Life Among the Occupiers
The Revolution Will Be Brought To You By McDonald’s
NEW YORK CITY, NY—The murmur of political banter is heavy in the air, reflecting upon the day’s struggle at the stock market. Some put their feet up to take a load off, others laugh and enjoy a beverage in the lounge.
A pianist plays softly on a baby grand tucked away on a private balcony overlooking the patrons. A chandelier casts a comforting light on those looking to escape the cold confines of their Wall Street workplace.
But this New York City soiree is not your average cocktail affair— this event is being hosted in a McDonald’s across from the Occupy Wall Street encampment.
A franchise of the $31 billion corporation is certainly not the first location one would think of to have a discussion on the finer points of occupying Wall Street—especially with a well-spoken 20-year-old Moldovian girl with dirty-blond hair, and radical politics flowing through her blood.
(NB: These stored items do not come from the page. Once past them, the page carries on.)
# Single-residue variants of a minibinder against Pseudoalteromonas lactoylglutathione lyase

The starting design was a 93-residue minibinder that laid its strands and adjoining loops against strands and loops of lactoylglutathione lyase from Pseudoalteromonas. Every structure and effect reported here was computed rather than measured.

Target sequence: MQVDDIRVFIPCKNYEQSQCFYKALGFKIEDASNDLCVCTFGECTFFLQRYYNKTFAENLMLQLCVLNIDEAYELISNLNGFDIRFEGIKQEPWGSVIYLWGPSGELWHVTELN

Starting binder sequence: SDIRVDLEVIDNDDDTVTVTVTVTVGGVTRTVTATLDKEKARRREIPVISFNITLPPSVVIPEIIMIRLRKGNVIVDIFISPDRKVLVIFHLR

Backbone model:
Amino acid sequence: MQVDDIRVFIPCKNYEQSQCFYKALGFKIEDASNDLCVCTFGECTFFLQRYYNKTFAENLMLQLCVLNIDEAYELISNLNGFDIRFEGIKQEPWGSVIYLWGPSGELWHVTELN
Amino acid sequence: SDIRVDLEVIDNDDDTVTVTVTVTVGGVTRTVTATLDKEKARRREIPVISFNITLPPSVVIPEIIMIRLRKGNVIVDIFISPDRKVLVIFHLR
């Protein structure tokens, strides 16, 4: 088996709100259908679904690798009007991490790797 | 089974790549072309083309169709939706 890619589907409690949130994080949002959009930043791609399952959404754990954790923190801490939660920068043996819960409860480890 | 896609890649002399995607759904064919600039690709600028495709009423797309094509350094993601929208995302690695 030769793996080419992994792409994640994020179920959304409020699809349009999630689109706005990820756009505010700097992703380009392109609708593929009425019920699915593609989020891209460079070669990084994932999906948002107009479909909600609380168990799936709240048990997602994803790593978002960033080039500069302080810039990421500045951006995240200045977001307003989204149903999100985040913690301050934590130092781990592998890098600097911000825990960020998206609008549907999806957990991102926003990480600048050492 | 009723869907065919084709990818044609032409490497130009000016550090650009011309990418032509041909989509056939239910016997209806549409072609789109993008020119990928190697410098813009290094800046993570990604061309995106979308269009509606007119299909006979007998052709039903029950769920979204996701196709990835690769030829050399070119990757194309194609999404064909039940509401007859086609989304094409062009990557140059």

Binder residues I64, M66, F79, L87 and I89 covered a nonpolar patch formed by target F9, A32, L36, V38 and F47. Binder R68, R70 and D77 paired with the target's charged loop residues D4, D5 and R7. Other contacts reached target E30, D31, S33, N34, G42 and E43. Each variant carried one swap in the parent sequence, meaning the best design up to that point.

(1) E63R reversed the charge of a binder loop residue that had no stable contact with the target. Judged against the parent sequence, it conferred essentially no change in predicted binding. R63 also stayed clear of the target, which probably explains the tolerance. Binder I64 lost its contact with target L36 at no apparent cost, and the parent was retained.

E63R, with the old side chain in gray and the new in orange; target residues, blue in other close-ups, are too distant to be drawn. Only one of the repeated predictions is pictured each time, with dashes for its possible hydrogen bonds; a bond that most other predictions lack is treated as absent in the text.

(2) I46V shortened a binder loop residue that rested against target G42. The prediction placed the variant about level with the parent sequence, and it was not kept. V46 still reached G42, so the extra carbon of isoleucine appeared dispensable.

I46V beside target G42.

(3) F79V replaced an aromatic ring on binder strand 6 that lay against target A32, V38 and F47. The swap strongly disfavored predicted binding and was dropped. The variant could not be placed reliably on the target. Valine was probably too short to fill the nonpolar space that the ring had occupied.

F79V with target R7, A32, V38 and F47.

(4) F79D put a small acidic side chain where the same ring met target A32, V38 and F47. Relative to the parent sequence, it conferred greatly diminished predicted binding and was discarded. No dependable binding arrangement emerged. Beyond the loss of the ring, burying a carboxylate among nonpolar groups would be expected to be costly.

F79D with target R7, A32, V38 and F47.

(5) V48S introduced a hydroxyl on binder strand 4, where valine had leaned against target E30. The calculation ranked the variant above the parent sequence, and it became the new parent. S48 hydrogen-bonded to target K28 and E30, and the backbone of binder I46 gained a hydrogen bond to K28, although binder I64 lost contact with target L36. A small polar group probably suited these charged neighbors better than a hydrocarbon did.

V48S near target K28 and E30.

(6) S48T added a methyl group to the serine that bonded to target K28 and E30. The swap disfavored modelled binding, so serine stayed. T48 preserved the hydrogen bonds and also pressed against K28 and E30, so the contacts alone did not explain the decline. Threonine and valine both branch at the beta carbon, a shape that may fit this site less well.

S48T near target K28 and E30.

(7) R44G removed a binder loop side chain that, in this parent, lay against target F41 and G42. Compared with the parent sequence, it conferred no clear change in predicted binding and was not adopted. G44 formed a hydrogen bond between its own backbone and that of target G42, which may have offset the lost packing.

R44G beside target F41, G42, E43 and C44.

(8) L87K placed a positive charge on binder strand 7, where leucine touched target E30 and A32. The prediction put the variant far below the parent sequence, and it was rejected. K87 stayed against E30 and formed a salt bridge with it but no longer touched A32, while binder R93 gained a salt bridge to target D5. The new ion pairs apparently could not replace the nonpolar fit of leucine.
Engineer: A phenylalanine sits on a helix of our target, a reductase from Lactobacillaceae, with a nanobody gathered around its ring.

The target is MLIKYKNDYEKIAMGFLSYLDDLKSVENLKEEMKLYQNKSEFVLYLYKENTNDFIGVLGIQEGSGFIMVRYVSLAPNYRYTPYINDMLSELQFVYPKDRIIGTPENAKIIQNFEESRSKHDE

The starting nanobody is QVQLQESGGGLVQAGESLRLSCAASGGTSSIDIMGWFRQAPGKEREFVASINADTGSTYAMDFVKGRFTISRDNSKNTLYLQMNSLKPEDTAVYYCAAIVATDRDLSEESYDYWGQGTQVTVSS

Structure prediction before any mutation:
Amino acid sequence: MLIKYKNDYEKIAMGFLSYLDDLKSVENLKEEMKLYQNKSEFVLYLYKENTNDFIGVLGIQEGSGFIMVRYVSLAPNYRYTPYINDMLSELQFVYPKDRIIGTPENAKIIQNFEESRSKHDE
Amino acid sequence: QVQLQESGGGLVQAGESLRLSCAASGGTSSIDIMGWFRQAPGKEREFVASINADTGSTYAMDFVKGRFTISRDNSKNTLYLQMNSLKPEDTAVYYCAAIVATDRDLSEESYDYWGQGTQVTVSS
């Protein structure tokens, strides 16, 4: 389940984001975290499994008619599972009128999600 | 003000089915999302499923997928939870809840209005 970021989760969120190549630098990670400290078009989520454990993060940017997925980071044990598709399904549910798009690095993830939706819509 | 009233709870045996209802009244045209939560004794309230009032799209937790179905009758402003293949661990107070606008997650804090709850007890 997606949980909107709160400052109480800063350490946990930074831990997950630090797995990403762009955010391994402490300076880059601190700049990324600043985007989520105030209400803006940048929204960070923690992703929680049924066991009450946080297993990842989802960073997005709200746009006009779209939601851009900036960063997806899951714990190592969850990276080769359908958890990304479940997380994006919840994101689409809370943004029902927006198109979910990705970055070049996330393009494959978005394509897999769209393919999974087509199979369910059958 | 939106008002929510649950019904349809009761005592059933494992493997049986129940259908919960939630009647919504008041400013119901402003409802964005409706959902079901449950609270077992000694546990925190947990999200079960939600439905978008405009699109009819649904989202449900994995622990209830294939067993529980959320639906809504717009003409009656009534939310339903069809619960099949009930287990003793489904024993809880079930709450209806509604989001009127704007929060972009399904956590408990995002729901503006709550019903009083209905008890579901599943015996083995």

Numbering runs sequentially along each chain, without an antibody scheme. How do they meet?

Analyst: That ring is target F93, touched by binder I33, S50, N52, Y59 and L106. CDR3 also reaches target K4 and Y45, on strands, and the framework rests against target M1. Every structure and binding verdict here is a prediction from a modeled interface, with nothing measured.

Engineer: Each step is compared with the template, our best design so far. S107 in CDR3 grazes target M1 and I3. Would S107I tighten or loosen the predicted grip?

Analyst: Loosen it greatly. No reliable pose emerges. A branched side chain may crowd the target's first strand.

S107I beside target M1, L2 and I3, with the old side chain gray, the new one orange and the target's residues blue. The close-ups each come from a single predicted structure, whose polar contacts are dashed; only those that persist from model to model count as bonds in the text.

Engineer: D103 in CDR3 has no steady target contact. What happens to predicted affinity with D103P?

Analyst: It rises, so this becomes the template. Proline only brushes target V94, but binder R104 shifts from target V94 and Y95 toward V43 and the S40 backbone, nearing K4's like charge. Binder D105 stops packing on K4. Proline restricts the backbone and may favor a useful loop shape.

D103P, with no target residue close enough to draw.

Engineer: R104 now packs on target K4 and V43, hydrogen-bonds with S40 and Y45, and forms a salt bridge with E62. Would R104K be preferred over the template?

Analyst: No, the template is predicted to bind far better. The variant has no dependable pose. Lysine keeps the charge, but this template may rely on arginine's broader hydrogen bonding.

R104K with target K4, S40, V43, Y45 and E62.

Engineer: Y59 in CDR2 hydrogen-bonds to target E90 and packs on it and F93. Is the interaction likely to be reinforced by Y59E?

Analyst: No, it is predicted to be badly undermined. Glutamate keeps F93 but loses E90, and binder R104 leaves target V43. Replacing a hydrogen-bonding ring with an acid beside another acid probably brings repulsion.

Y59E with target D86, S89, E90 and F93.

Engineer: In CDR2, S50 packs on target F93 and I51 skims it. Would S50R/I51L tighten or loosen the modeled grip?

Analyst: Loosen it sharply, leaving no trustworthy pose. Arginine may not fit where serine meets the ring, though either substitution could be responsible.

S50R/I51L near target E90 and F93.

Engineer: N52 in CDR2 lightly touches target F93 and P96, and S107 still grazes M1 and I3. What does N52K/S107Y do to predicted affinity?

“I think that [the movement] will come together when discontent goes up as things keep getting worse,” says Michelle Balon in her ever-confident yet mild-mannered voice. “What we’re doing here is going to have a much more important role than it has right now, once people begin to realize that their lives aren’t so great.”
This is just one of her telling views on the now-global Occupy Wall Street movement.
Other occupiers were not so well spoken. Few were able to elaborate on why they were there beyond using regurgitated talking points.
“Smash the system,” said a 20-something year-old man in a black jean-jacket with cutoff sleeves and a logo from some punk band emblazoned on his back.
“Down with capitalism,” said a middle-aged woman with wirey chestnut hair, also incapable of defending her position.
Other people in Zuccotti Park, renamed Liberty Plaza by its occupiers, were demanding many other things, like ending the Federal Reserve, jailing the bankers they blame for the economic crisis and eliminating the debt of the poor and middle-class, to name just a few.
But these people refuse, or are intellectually unable, to attach a definite list of demands to their cause.
And it’s because of this refusal to pin themselves down, coupled with their adherence to a non-hierarchical structure and a lack of an official spokesperson that makes this movement so easy to criticize.
While she admits there are a significant number of occupiers who are able to explain their presence, Balon says the people who don’t know why they’re occupying make her question if she’s part of a worthy cause. But she knows Wall Street is exactly the place for her, regardless of others who make it easy to be skeptical of the movement.
Though she would disagree with the idea, her ability to eloquently respond to criticism of the occupation is exactly why, if there were to be an official spokesperson for the group, she would be just right for the position.
“Do we really have a million different ideas?” she asks, responding to the oft-reported claim that there is no consensus among occupiers. “I don’t think so.”
She lists, as examples of common ideas, that all occupiers have a desire to have a participatory role in government, to not have to pay higher taxes than corporations and to be able to simply afford tuition, all of which, she says, are hindered by the way the economic system currently works.
“I personally don’t think we’re asking for much that we can directly get,” she said. “No one’s going to shut down the Fed next week. That’s ridiculous. What we’re asking for is for people to start thinking and questioning.”
This, she says, is more than what some occupiers are doing, referencing those trying to resuscitate an over-romanticized and long-dead idea of peace and love from the ‘60s.
“The hippies are here because they have the time, no money and there’s free food, and also because revolutions are a part of their culture.”
“Everyone is using them as a criticism of the movement,” says Balon, who wants the focus to be on the actual work being done.
“Get a hold of the Occupied Wall Street Journal—that’s organization and that’s productivity,” she said of the self-published newspaper released to help counter the poor coverage by the mainstream media. “Hippies—the people just out there smoking weed—aren’t the ones who can write something like this.”
It’s people like Balon and the organizers she spoke of that are the driving force of the Wall Street occupation. Though she is unsure of how long the encampment will last, she knows that they will have made a difference.
“This is really good practice for when we wake enough people up,” she said. “Our generation doesn’t have any experience with something like this. This is our time to learn.”
“If there is, in 10 or 20 years, a mainstream American revolution, we will have a strategy that is going to be awesome.”
Balon understands the issues at hand while refusing to bog herself down in divisive politics—it’s this that allows her to so eloquently express her ideas for an American revolution all the while sitting under the golden arches of capitalism.
Though the pianist eventually ended her set for the evening, the conversations at that most-unlikely of radical meeting places continued on—into their fourth week of occupation. It’s up to people like Michelle to determine how long they’ll continue—and where, exactly, they’ll go.